━━━ Input data ━━━

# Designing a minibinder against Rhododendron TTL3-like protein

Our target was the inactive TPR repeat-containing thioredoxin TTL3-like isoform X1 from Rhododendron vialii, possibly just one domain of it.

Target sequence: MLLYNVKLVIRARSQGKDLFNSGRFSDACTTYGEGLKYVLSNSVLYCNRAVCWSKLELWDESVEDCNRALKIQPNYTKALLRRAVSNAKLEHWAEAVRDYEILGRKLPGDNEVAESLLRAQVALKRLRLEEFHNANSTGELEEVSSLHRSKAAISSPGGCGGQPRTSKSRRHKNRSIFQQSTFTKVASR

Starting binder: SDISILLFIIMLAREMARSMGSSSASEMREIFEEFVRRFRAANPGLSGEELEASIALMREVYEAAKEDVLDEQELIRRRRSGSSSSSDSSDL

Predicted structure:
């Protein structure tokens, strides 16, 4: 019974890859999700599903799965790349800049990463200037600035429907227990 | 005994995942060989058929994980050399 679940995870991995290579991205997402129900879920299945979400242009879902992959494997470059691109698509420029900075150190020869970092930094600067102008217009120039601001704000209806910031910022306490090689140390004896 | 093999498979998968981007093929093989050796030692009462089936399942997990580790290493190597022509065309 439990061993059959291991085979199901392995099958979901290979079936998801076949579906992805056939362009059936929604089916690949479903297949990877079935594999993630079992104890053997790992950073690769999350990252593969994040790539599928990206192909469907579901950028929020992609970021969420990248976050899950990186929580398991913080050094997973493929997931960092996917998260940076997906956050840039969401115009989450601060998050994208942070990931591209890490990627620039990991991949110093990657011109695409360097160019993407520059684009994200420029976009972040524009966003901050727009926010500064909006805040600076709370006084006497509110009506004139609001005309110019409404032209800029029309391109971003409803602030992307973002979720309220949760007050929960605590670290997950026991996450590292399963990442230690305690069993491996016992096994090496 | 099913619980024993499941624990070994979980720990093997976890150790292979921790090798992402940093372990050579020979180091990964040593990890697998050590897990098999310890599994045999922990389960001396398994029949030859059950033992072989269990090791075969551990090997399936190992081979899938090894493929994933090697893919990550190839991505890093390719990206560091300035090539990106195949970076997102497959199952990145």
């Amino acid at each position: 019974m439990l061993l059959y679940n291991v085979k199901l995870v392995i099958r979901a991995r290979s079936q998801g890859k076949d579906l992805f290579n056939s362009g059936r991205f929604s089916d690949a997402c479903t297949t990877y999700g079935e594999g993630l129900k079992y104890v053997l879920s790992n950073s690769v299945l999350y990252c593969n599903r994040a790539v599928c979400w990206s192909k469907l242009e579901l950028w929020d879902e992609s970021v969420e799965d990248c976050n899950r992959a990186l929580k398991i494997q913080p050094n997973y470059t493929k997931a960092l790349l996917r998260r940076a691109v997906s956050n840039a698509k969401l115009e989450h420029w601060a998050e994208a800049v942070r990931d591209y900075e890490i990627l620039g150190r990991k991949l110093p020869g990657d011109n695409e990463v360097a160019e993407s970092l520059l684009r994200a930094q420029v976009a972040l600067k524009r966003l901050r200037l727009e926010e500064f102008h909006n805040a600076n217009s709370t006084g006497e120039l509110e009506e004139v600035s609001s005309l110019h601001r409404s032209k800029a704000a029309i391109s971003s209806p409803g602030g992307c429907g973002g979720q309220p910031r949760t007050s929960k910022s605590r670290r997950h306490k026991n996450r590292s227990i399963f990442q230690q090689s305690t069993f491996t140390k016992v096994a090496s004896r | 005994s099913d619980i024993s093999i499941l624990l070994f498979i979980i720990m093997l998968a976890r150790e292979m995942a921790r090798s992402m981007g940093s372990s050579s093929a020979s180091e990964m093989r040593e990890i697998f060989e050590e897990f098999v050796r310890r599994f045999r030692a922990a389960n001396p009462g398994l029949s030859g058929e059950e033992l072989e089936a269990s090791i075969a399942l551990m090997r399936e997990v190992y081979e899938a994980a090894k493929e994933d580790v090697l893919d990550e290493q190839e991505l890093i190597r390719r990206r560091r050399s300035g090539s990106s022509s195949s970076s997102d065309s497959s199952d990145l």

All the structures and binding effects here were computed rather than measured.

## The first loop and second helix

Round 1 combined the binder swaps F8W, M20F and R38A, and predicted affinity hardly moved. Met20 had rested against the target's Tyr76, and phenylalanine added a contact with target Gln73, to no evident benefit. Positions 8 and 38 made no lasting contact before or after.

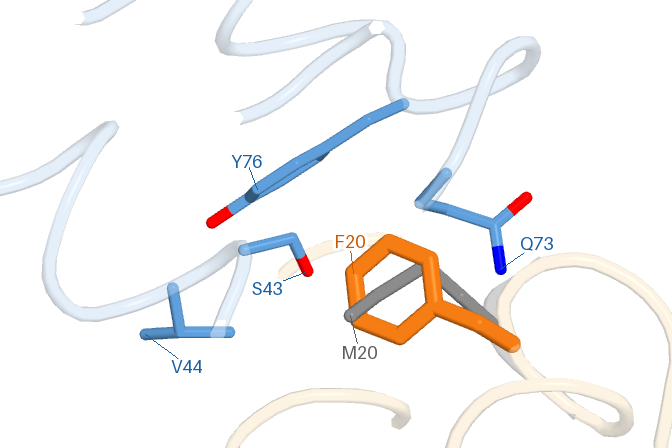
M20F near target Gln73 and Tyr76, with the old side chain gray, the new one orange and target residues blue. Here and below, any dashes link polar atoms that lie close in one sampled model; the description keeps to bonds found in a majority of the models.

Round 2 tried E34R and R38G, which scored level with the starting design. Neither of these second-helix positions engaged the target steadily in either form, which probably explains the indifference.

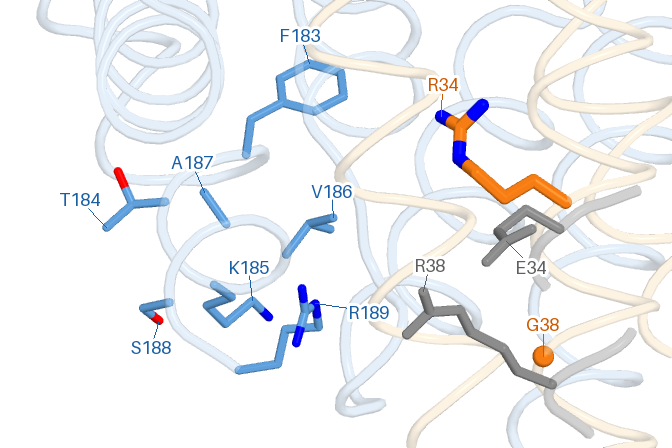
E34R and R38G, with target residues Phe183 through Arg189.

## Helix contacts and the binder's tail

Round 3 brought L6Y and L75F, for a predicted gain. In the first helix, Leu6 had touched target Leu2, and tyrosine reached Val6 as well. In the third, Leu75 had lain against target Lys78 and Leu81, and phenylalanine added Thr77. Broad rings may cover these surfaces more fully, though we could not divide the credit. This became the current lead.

━━━

> [Task details]
Excluding every picture, write out each record word for word.

> [Result below]
# Designing a minibinder against Rhododendron TTL3-like protein

Our target was the inactive TPR repeat-containing thioredoxin TTL3-like isoform X1 from Rhododendron vialii, possibly just one domain of it.

Target sequence: MLLYNVKLVIRARSQGKDLFNSGRFSDACTTYGEGLKYVLSNSVLYCNRAVCWSKLELWDESVEDCNRALKIQPNYTKALLRRAVSNAKLEHWAEAVRDYEILGRKLPGDNEVAESLLRAQVALKRLRLEEFHNANSTGELEEVSSLHRSKAAISSPGGCGGQPRTSKSRRHKNRSIFQQSTFTKVASR

Starting binder: SDISILLFIIMLAREMARSMGSSSASEMREIFEEFVRRFRAANPGLSGEELEASIALMREVYEAAKEDVLDEQELIRRRRSGSSSSSDSSDL

Predicted structure:
């Protein structure tokens, strides 16, 4: 019974890859999700599903799965790349800049990463200037600035429907227990 | 005994995942060989058929994980050399 679940995870991995290579991205997402129900879920299945979400242009879902992959494997470059691109698509420029900075150190020869970092930094600067102008217009120039601001704000209806910031910022306490090689140390004896 | 093999498979998968981007093929093989050796030692009462089936399942997990580790290493190597022509065309 439990061993059959291991085979199901392995099958979901290979079936998801076949579906992805056939362009059936929604089916690949479903297949990877079935594999993630079992104890053997790992950073690769999350990252593969994040790539599928990206192909469907579901950028929020992609970021969420990248976050899950990186929580398991913080050094997973493929997931960092996917998260940076997906956050840039969401115009989450601060998050994208942070990931591209890490990627620039990991991949110093990657011109695409360097160019993407520059684009994200420029976009972040524009966003901050727009926010500064909006805040600076709370006084006497509110009506004139609001005309110019409404032209800029029309391109971003409803602030992307973002979720309220949760007050929960605590670290997950026991996450590292399963990442230690305690069993491996016992096994090496 | 099913619980024993499941624990070994979980720990093997976890150790292979921790090798992402940093372990050579020979180091990964040593990890697998050590897990098999310890599994045999922990389960001396398994029949030859059950033992072989269990090791075969551990090997399936190992081979899938090894493929994933090697893919990550190839991505890093390719990206560091300035090539990106195949970076997102497959199952990145």
């Amino acid at each position: 019974m439990l061993l059959y679940n291991v085979k199901l995870v392995i099958r979901a991995r290979s079936q998801g890859k076949d579906l992805f290579n056939s362009g059936r991205f929604s089916d690949a997402c479903t297949t990877y999700g079935e594999g993630l129900k079992y104890v053997l879920s790992n950073s690769v299945l999350y990252c593969n599903r994040a790539v599928c979400w990206s192909k469907l242009e579901l950028w929020d879902e992609s970021v969420e799965d990248c976050n899950r992959a990186l929580k398991i494997q913080p050094n997973y470059t493929k997931a960092l790349l996917r998260r940076a691109v997906s956050n840039a698509k969401l115009e989450h420029w601060a998050e994208a800049v942070r990931d591209y900075e890490i990627l620039g150190r990991k991949l110093p020869g990657d011109n695409e990463v360097a160019e993407s970092l520059l684009r994200a930094q420029v976009a972040l600067k524009r966003l901050r200037l727009e926010e500064f102008h909006n805040a600076n217009s709370t006084g006497e120039l509110e009506e004139v600035s609001s005309l110019h601001r409404s032209k800029a704000a029309i391109s971003s209806p409803g602030g992307c429907g973002g979720q309220p910031r949760t007050s929960k910022s605590r670290r997950h306490k026991n996450r590292s227990i399963f990442q230690q090689s305690t069993f491996t140390k016992v096994a090496s004896r | 005994s099913d619980i024993s093999i499941l624990l070994f498979i979980i720990m093997l998968a976890r150790e292979m995942a921790r090798s992402m981007g940093s372990s050579s093929a020979s180091e990964m093989r040593e990890i697998f060989e050590e897990f098999v050796r310890r599994f045999r030692a922990a389960n001396p009462g398994l029949s030859g058929e059950e033992l072989e089936a269990s090791i075969a399942l551990m090997r399936e997990v190992y081979e899938a994980a090894k493929e994933d580790v090697l893919d990550e290493q190839e991505l890093i190597r390719r990206r560091r050399s300035g090539s990106s022509s195949s970076s997102d065309s497959s199952d990145l």

All the structures and binding effects here were computed rather than measured.

## The first loop and second helix

Round 1 combined the binder swaps F8W, M20F and R38A, and predicted affinity hardly moved. Met20 had rested against the target's Tyr76, and phenylalanine added a contact with target Gln73, to no evident benefit. Positions 8 and 38 made no lasting contact before or after.

M20F near target Gln73 and Tyr76, with the old side chain gray, the new one orange and target residues blue. Here and below, any dashes link polar atoms that lie close in one sampled model; the description keeps to bonds found in a majority of the models.

Round 2 tried E34R and R38G, which scored level with the starting design. Neither of these second-helix positions engaged the target steadily in either form, which probably explains the indifference.

E34R and R38G, with target residues Phe183 through Arg189.

## Helix contacts and the binder's tail

Round 3 brought L6Y and L75F, for a predicted gain. In the first helix, Leu6 had touched target Leu2, and tyrosine reached Val6 as well. In the third, Leu75 had lain against target Lys78 and Leu81, and phenylalanine added Thr77. Broad rings may cover these surfaces more fully, though we could not divide the credit. This became the current lead.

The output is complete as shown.